2階は私たちの部屋がある。それぞれの部屋は隣り合っていて、廊下に出なくても行き来が出来る。
2階には他に図書室と執務室がある。執務室は主に勉強をしたり、手紙を書いたりする時にしか使わない。
図書室はこれも侯爵家が適当に埋めてくれていた。
私たちはどちらも読書が好きなので、ありがたく貰うことにした。
家に着くとセレスティア様は嬉しそうに笑った。私はその笑顔が見れただけで嬉しかった。
そう、私はその笑顔が見たかった…それだけで良かったのに。そばにセレスティア様がいたから。
その温もりを知ってしまったから、望んでしまった。
この生活が少しでも長く続きますように、と。
それが叶わないことを知っていたのに。
この生活が長く続いて欲しいと願うのは、私だけでは無かったのに。
引っ越してから1週間後、私たちはテラスで隣り合って座っていた。

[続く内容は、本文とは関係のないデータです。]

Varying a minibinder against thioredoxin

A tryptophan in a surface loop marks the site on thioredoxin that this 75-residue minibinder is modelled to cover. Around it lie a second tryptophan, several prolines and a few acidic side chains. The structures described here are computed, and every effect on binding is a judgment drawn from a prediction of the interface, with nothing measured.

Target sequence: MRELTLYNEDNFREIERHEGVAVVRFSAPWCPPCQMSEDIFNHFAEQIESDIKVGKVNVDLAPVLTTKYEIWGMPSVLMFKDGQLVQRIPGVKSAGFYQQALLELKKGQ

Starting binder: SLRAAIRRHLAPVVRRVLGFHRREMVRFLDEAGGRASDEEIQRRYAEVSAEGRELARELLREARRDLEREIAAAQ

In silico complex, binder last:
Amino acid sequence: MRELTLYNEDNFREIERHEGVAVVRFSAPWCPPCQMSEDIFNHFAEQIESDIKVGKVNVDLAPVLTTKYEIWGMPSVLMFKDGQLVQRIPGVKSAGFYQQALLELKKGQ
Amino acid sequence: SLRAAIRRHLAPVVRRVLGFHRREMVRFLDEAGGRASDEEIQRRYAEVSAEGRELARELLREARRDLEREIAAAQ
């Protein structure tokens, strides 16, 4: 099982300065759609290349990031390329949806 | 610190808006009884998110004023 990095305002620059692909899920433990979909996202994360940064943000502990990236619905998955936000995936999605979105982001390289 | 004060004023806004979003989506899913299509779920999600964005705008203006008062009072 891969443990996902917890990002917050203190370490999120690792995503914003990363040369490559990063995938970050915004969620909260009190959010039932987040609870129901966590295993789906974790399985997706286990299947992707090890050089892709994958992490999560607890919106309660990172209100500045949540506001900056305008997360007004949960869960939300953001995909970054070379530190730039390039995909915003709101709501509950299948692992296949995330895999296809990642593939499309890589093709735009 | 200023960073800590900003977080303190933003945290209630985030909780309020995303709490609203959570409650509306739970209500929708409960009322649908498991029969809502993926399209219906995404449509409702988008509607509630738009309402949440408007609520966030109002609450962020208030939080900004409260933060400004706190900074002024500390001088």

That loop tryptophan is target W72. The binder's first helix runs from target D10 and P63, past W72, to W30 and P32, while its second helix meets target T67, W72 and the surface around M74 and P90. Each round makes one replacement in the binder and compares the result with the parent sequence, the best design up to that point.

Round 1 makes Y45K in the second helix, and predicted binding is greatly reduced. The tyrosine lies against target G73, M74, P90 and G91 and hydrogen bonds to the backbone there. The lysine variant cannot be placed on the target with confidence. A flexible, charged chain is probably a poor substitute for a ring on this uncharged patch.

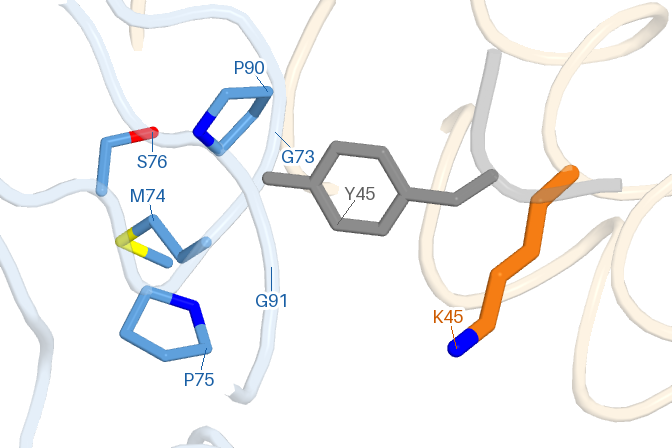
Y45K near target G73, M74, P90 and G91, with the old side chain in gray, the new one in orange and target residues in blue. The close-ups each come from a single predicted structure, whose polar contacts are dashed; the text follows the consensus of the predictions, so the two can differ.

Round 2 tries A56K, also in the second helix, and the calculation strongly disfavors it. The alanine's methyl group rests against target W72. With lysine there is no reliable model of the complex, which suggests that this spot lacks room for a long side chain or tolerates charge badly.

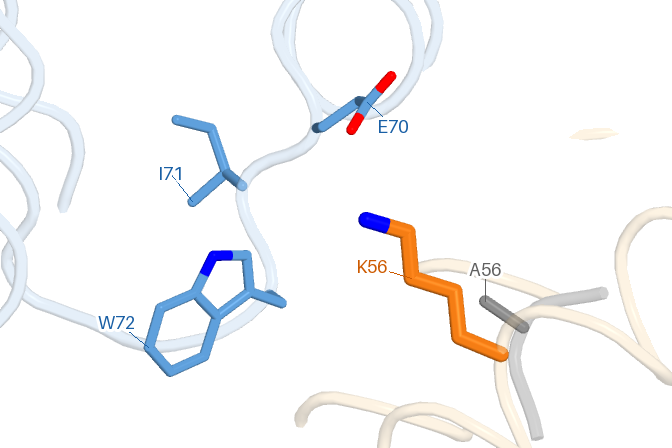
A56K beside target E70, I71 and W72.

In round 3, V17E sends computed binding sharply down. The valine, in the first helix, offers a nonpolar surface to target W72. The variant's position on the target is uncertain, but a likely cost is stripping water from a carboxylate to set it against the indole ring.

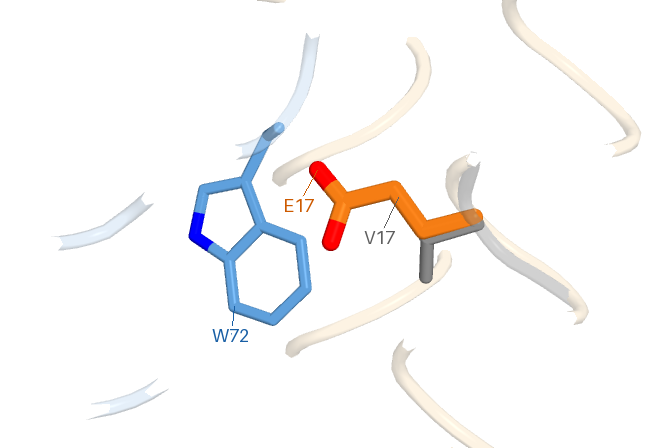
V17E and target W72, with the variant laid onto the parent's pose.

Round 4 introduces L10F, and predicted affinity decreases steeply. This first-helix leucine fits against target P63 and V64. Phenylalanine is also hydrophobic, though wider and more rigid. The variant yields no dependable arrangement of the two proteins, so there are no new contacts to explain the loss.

空には星が瞬く。
静かな夜だ。
私は2人で掛けていた膝掛けを外してセレスティア様の前に跪く。
「セレスティア様、私と結婚してください」
その手を取って真摯にそう伝えた。
セレスティア様は
「し、しかし…」
「頷いてくださるまで、私はこの姿勢のまま待ちます」
俯いた顔を上げると拗ねたように笑って
「それは狡い」
「返事は?」
「あぁ、結婚しよう」
私はその体を抱き上げて顔中にキスをした。いつもなら真っ赤になって抵抗するのに、その日は静かに受け入れてくれた。
そのまま自分の部屋に入ってベッドに向かう。優しく降ろしてまた唇を重ねた。
そして、2人の夜は更けていった。